In the General Synod debates this week, it has been clear that the Synod wishes to affirm the consecration of women as bishops and also to ensure that traditional Anglicans are not excluded. In 1992 solemn, morally binding assurances were given that "traditionalists" had an honoured place in the Church of England and that place was not merely temporary.
The Lambeth Conference of 1998 passed a resolution, for which I, and other traditionalist bishops, worked with Bishop Victoria Matthews and other women bishops. This resolution, passed by a large majority, affirms "that those who dissent from, as well as those who assent to, the ordination of women to the priesthood and episcopate are both loyal Anglicans" (Lambeth Conference 1998, Resolution III.2), and were to be treated as such.
The Rochester report on women bishops in the Church of England set out theological arguments in favour and against, and recognised an impasse. This report has never yet been debated in the dioceses.
The revision committee, which has produced the legislation being debated, itself admits that its proposals will not satisfy traditional catholics and conservative evangelicals. If there is not to be "a great Ejectment" there needs to be statutory provision for an assured place in the Church of England for those who believe that women bishops need a wider catholic consent and for evangelicals who believe that the Bible teaches "a male headship".
Doubtful sacraments must be avoided. What is so far on the table in the draft legislation, although it makes some provision, does not go far enough.
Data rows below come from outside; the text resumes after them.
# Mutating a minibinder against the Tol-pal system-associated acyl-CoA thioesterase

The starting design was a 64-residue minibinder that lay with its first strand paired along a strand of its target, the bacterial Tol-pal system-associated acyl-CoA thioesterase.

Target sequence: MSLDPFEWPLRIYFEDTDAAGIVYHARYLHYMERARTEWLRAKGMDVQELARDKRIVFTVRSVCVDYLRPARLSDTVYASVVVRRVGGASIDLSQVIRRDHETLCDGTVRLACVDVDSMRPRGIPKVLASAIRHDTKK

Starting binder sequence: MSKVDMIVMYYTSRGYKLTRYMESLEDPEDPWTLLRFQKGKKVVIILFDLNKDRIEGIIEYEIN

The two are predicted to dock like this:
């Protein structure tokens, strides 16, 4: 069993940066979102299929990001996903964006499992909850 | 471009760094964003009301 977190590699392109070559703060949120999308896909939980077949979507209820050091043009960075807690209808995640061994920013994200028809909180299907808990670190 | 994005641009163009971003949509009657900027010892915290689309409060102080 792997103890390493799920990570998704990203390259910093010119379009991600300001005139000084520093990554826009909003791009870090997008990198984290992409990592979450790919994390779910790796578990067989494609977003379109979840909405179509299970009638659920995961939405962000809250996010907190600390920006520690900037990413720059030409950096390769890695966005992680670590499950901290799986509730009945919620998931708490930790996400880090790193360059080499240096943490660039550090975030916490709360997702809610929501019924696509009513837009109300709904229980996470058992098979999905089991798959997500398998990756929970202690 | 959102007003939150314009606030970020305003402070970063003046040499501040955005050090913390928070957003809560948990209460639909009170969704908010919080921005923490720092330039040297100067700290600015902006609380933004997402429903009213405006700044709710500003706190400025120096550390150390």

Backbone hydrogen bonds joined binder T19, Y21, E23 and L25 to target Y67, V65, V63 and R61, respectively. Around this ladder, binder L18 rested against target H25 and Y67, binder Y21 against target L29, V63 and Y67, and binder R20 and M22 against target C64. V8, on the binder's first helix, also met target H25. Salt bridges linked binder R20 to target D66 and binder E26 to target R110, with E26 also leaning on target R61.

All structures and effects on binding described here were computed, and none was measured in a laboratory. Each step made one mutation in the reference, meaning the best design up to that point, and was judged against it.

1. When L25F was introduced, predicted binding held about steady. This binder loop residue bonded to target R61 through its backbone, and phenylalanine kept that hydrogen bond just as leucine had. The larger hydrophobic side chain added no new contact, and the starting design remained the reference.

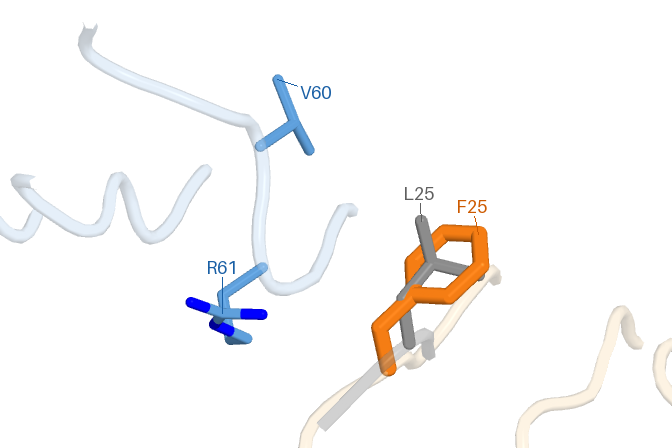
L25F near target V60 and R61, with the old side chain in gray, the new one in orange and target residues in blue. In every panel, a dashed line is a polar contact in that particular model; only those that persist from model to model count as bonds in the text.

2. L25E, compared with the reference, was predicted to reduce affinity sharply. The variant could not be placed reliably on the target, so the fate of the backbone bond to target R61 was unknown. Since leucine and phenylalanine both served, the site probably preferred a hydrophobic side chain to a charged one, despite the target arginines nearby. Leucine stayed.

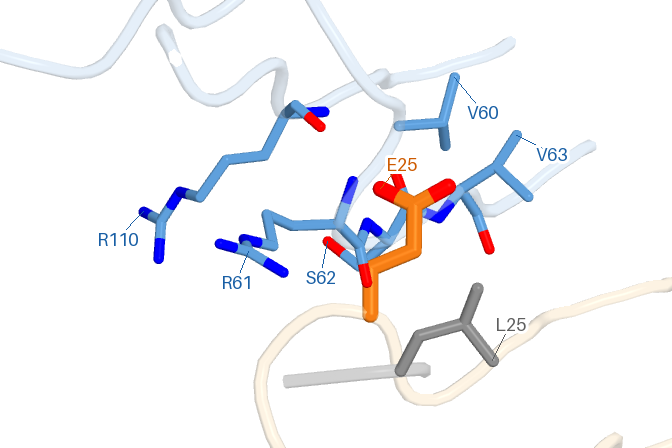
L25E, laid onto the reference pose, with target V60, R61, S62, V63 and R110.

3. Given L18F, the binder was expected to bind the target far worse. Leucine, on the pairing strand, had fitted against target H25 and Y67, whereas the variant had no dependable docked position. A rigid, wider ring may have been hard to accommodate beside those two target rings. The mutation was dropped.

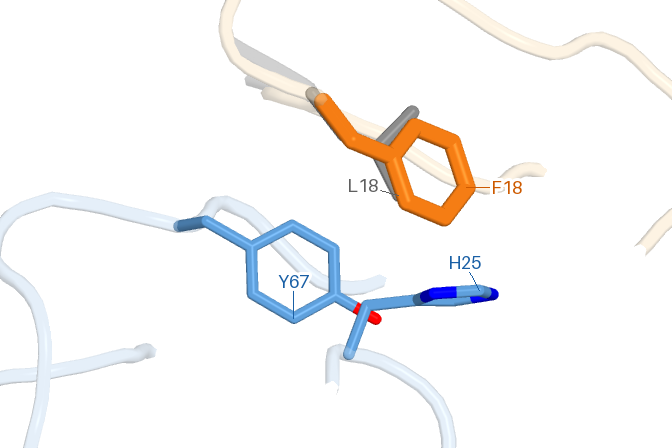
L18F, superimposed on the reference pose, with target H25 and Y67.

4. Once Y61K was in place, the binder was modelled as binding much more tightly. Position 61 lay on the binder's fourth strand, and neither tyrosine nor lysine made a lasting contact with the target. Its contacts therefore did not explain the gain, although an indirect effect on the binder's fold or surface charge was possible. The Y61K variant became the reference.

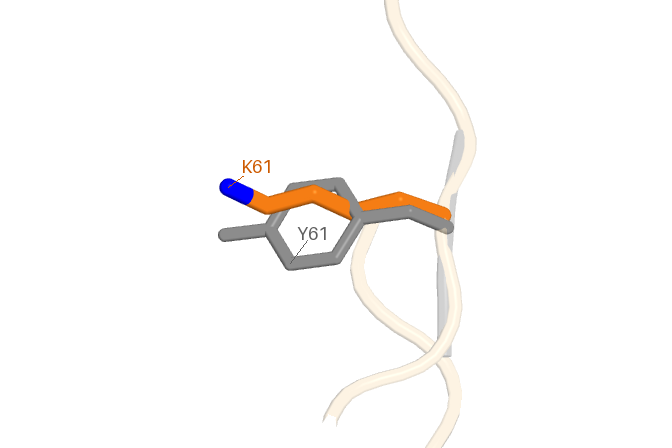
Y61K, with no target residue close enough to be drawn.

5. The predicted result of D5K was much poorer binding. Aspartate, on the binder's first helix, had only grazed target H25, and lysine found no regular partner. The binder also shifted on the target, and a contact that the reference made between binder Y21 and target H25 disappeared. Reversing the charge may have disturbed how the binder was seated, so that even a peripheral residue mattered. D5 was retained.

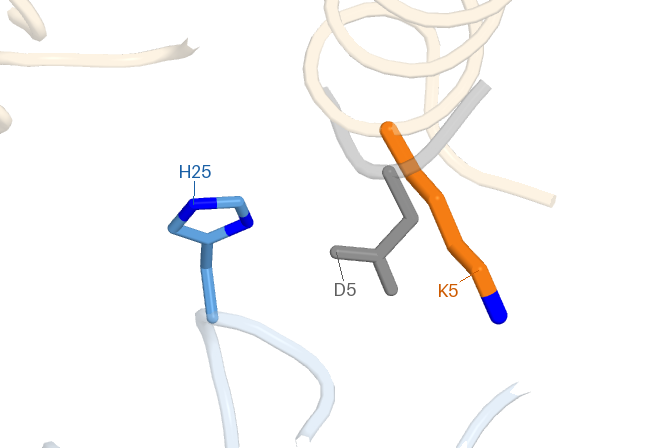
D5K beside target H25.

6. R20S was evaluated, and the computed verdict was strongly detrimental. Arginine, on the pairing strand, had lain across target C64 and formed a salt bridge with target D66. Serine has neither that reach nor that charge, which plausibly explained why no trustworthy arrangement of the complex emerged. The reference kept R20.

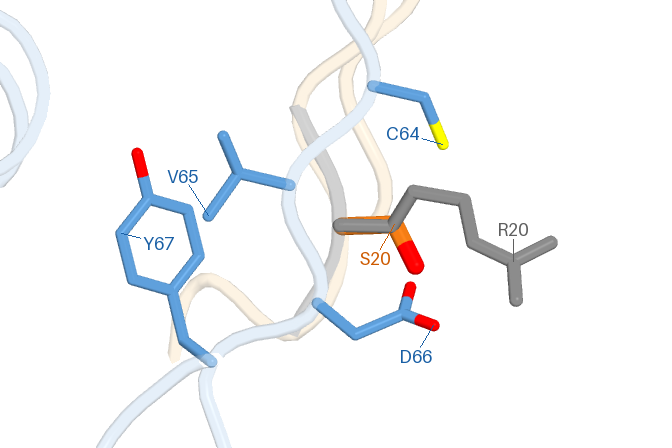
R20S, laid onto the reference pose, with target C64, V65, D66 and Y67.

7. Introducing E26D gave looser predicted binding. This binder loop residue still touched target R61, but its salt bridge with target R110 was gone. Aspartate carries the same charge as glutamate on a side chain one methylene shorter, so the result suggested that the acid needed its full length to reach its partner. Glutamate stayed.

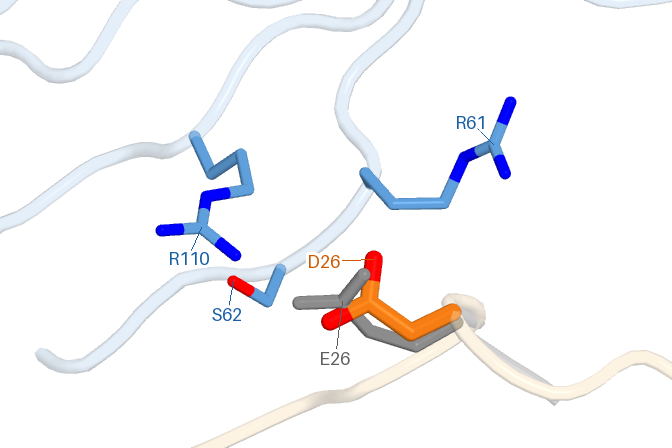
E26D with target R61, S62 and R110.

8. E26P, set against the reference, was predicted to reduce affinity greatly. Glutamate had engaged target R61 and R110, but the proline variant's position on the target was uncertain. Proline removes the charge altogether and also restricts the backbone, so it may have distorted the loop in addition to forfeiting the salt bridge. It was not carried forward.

As women bishops do not have wider catholic consent, arrangements for traditionalists need to be statutory and not by delegation.
The Archbishops' amendment, which the House of Bishops encouraged them to produce, passed by an overall majority of Synod, but was narrowly defeated in the House of Clergy, was intended to do just that.
As the legislation goes forward for debate in the dioceses, the wider Church of England needs to ensure its limits are not narrowed; that loyal and faithful Anglicans are not excluded.